“Ladies of the 80’s” was influenced by 80’s songs that mention the name of a female but doesn't show her face. Using the instruments, I wanted to paint a picture of the woman described, give her an identity and offer her a chance to tell her side of the story. “What would Diana look like? How can Gloria be represented as materialistic in one shot? What environment would Roxanne work in?” were some of the questions I had asked myself to give me some direction. Many of the songs are energetic, electric, and catchy, so I had to make sure the images reflected those same moods as well. I wanted the series to not only feel alive, but I wanted the women to make statements in each photo, demanding your attention.
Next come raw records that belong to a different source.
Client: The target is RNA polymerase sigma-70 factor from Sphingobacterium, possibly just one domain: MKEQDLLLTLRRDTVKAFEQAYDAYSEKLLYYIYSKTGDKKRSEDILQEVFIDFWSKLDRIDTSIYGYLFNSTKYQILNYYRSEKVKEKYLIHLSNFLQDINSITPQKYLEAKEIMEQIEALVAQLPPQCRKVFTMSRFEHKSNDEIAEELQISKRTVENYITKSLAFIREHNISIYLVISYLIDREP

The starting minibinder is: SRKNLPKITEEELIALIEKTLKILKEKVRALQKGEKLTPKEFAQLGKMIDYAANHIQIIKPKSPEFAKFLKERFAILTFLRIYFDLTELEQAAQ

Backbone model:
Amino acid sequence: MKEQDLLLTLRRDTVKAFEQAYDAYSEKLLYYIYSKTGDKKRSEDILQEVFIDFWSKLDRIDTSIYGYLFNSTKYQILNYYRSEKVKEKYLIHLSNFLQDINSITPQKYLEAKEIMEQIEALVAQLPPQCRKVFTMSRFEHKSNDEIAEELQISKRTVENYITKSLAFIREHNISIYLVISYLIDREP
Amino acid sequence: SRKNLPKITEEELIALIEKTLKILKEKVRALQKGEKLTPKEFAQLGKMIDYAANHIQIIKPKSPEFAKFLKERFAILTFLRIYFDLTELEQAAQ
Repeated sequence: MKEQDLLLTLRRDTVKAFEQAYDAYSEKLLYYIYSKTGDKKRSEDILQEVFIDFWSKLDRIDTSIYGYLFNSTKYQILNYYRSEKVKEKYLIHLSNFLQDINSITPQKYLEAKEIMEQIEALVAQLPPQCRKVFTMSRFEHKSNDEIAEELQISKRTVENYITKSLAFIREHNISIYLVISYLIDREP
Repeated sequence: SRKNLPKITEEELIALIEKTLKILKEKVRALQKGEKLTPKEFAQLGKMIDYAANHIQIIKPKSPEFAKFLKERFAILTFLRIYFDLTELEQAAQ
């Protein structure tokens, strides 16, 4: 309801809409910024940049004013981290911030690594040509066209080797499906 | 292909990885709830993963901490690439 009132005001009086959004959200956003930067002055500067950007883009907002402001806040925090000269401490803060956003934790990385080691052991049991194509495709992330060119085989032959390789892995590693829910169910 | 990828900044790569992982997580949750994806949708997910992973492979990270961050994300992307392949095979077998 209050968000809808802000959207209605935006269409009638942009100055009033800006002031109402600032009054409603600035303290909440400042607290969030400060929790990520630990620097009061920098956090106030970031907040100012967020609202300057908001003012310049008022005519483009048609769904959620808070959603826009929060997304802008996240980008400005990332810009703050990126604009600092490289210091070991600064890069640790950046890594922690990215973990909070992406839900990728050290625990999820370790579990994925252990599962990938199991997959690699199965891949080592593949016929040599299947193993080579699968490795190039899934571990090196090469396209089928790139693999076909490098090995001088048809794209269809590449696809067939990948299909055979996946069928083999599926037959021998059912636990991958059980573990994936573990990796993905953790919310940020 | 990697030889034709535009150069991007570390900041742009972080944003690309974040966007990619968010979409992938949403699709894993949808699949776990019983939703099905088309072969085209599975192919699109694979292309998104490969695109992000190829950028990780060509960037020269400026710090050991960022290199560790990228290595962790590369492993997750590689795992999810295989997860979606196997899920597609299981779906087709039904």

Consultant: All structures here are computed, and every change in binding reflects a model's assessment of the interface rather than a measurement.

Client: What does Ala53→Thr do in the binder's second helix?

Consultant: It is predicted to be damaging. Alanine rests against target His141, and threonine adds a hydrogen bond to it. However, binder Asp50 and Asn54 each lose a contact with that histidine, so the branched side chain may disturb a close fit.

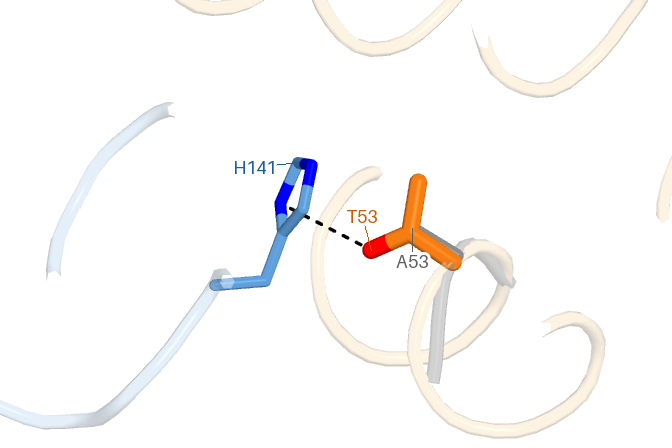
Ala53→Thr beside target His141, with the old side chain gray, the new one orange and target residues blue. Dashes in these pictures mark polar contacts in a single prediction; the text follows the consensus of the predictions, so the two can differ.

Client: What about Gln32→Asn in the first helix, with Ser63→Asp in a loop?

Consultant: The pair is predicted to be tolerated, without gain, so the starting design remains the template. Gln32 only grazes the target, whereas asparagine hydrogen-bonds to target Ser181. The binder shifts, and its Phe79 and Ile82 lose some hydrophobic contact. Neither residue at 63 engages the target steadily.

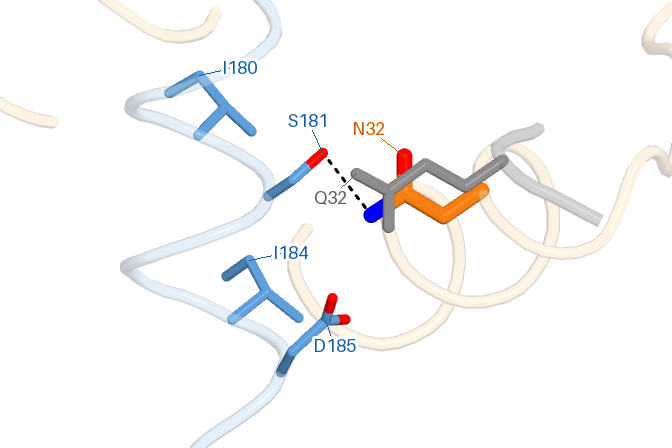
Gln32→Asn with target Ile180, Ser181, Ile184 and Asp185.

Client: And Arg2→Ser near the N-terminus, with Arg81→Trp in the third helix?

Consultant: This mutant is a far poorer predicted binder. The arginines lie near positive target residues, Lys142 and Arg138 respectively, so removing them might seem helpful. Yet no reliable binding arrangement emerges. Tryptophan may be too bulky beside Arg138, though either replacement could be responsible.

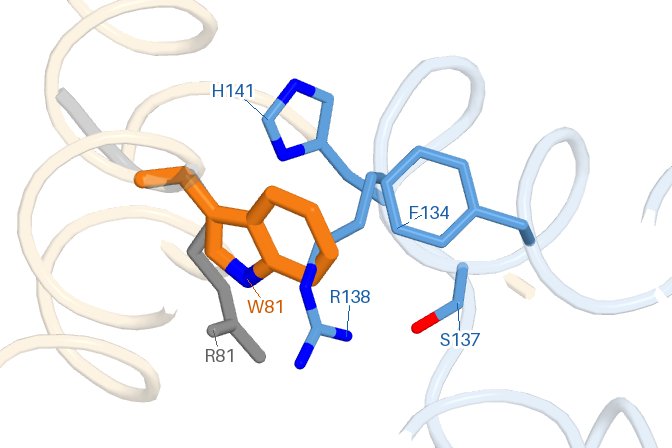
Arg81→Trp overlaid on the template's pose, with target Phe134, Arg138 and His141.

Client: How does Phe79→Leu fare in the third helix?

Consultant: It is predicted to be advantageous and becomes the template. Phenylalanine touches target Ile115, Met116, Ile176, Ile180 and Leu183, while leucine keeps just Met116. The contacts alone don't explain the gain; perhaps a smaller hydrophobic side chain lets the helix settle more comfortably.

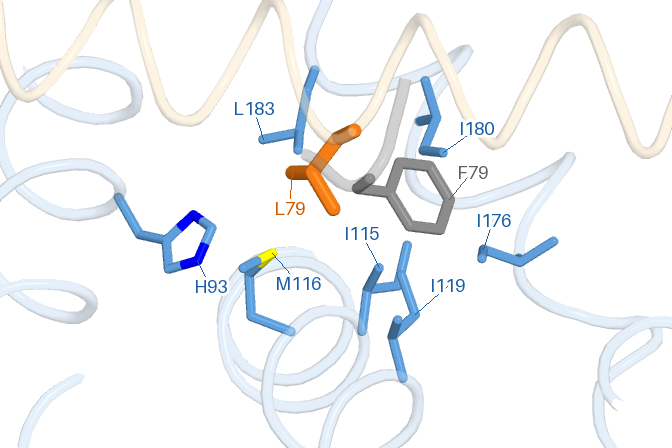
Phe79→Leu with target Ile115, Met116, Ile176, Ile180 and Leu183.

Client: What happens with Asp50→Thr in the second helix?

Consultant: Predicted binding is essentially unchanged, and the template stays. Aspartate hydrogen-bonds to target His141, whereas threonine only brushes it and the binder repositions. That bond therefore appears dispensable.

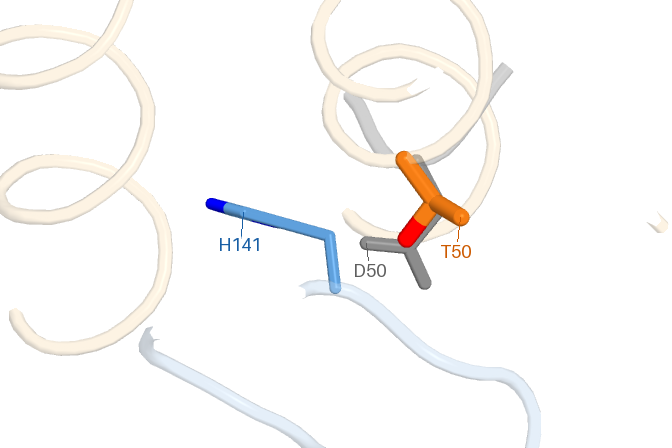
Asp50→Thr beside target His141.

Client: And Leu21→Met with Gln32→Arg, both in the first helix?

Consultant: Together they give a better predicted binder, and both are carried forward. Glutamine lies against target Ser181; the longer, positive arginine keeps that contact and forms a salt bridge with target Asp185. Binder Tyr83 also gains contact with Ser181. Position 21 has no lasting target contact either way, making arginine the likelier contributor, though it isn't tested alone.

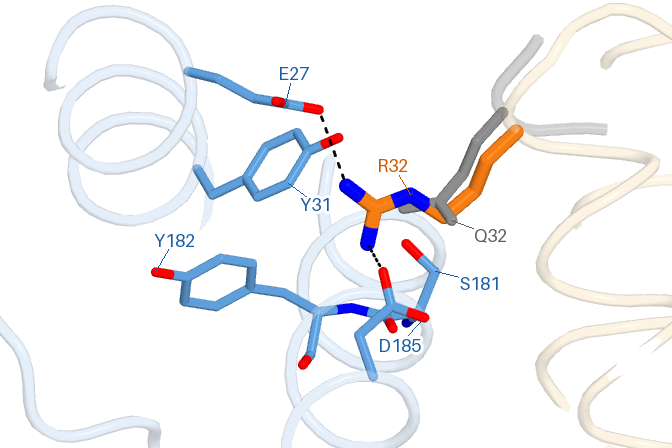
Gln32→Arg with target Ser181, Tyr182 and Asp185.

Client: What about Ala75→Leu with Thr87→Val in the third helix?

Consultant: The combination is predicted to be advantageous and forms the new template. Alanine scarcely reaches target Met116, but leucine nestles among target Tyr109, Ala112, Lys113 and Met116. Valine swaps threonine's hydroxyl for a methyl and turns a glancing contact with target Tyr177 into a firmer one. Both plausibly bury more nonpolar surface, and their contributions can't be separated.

Choosing 80’s songs was deliberate, as that decade still heavily influences music today as well as fashion. I was determined to create a bold musical statement that could feel timeless and pure.
It was critical to have the emotions come across in the series, as each photo needed to be organic to their situation. Roxanne is a prostitute who worked at night and now finds herself being a love interest for a man who wants to take her out of that life. Her story had heavy guitar riffs and felt very seductive and careful. Rosanna was a high school lover that left, but her music was very airy and festive. The passion he felt for her was very pure and felt innocent in a way. Diana, the woman who “liked the boys in the band” was very bold and demanding. As Michael Jackson describes the scenario of this seductress tempting him and telling his love that Michael won’t be going home to her that night because he will be sleeping with her. The electric guitar grips your emotions taking you through each verse and going off toward the end. Gloria is pretending to be someone she is not, as she tries to keep up with the materialistic lifestyle, even going after men with money.
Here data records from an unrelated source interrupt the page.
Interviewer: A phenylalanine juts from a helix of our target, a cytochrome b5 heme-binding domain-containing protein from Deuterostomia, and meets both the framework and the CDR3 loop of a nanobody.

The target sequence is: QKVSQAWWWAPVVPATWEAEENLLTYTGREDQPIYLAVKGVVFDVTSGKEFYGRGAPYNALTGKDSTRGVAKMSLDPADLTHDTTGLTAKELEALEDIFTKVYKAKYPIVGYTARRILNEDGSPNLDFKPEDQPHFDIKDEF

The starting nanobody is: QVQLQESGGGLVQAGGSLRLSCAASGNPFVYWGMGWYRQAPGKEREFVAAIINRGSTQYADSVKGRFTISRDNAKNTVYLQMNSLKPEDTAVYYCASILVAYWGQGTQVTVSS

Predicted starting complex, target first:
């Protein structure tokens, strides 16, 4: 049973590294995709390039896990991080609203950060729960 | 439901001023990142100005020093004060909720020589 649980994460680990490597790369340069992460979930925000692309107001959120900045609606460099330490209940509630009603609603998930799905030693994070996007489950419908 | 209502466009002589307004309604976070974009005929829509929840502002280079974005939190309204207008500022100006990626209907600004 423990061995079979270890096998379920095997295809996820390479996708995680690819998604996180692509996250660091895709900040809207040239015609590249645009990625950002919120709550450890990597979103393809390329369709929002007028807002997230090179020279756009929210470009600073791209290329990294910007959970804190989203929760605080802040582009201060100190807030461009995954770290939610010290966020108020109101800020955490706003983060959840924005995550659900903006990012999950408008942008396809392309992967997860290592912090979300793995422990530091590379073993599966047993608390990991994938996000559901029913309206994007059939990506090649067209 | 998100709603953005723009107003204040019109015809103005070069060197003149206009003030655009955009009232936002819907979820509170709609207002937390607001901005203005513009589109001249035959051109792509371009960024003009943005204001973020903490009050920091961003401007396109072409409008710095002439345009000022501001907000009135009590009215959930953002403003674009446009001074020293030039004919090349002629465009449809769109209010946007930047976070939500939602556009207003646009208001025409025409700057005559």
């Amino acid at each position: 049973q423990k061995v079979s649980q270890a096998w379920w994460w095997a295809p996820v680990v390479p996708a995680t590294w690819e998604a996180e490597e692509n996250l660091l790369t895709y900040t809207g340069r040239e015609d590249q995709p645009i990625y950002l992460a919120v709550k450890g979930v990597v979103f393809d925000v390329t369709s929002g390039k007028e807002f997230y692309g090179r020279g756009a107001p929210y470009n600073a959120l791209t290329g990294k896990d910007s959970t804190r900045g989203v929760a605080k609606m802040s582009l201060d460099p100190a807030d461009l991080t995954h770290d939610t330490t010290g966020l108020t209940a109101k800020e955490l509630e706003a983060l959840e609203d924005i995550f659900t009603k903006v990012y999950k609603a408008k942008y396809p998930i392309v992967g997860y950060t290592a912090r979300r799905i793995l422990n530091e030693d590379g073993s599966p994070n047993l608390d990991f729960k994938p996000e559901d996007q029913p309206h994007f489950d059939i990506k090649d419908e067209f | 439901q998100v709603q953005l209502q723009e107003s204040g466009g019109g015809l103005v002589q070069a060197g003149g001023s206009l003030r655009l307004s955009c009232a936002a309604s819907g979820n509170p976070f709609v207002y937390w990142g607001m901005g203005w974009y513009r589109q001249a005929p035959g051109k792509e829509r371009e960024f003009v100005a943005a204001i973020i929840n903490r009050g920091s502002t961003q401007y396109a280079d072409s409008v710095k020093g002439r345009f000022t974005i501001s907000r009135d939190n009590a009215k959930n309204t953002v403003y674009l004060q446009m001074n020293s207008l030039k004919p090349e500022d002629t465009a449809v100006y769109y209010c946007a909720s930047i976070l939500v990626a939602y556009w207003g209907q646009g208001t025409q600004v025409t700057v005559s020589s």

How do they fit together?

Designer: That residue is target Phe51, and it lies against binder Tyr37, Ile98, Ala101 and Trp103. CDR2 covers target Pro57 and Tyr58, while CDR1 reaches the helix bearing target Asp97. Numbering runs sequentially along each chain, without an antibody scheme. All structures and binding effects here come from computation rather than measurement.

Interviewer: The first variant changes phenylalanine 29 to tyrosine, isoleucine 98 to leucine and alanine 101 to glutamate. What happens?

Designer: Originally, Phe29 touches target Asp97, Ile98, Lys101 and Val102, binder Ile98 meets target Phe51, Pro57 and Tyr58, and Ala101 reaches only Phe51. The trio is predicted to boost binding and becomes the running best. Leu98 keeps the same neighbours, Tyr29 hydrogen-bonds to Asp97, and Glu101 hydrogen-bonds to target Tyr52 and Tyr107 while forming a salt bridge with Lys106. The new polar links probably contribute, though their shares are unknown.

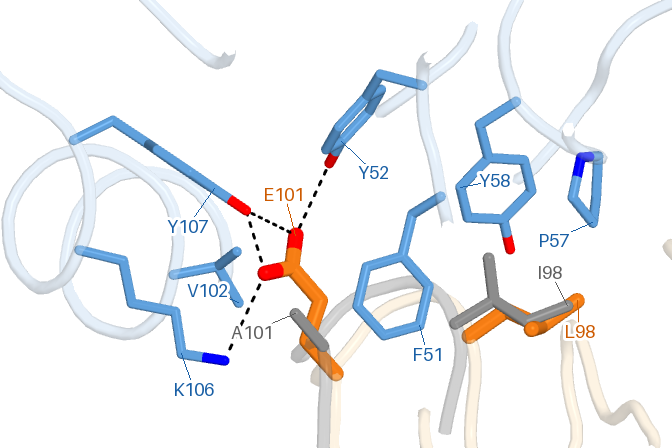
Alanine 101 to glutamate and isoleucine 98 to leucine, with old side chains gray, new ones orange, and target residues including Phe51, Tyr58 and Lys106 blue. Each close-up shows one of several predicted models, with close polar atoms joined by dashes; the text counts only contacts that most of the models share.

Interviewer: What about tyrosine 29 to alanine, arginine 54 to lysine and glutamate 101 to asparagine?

The feeling is very high-volume and luxurious as the lyrics unfold. Sheila, the heartbreaker/player, is faced with a man who is trying to be her only man as she hangs out with her man friends and he doesn’t want to see her get hurt. As a studio photographer, it was important to challenge myself to shoot solely on location. Strobe lighting would be used to give a burst of light on the subjects to make sure the focus is on the women and bring them forward from their environment. I originally thought canvas would be the right medium for the canvas, but upon going into the print shop, I found the gallery blocks to be more striking and nostalgic. The canvas material felt too youthful for what my story was, and the gallery blocks had a pearly finish to them, so the colors were more vibrant and richer. The prints needed to be larger-than-life so the woman could be the main focus. Music was such a heavy influence for this series, I knew their songs had to be played so the viewer could be reminded of who the women are. I felt each photo had a color associated with them, some more obvious (like Roxanne with the red light), so I decided the track light with the colored bulbs would be a great additive to the series. Colors tend to have feelings that come with them, so I intended to provoke those feelings as you listen to the music that goes which each photo.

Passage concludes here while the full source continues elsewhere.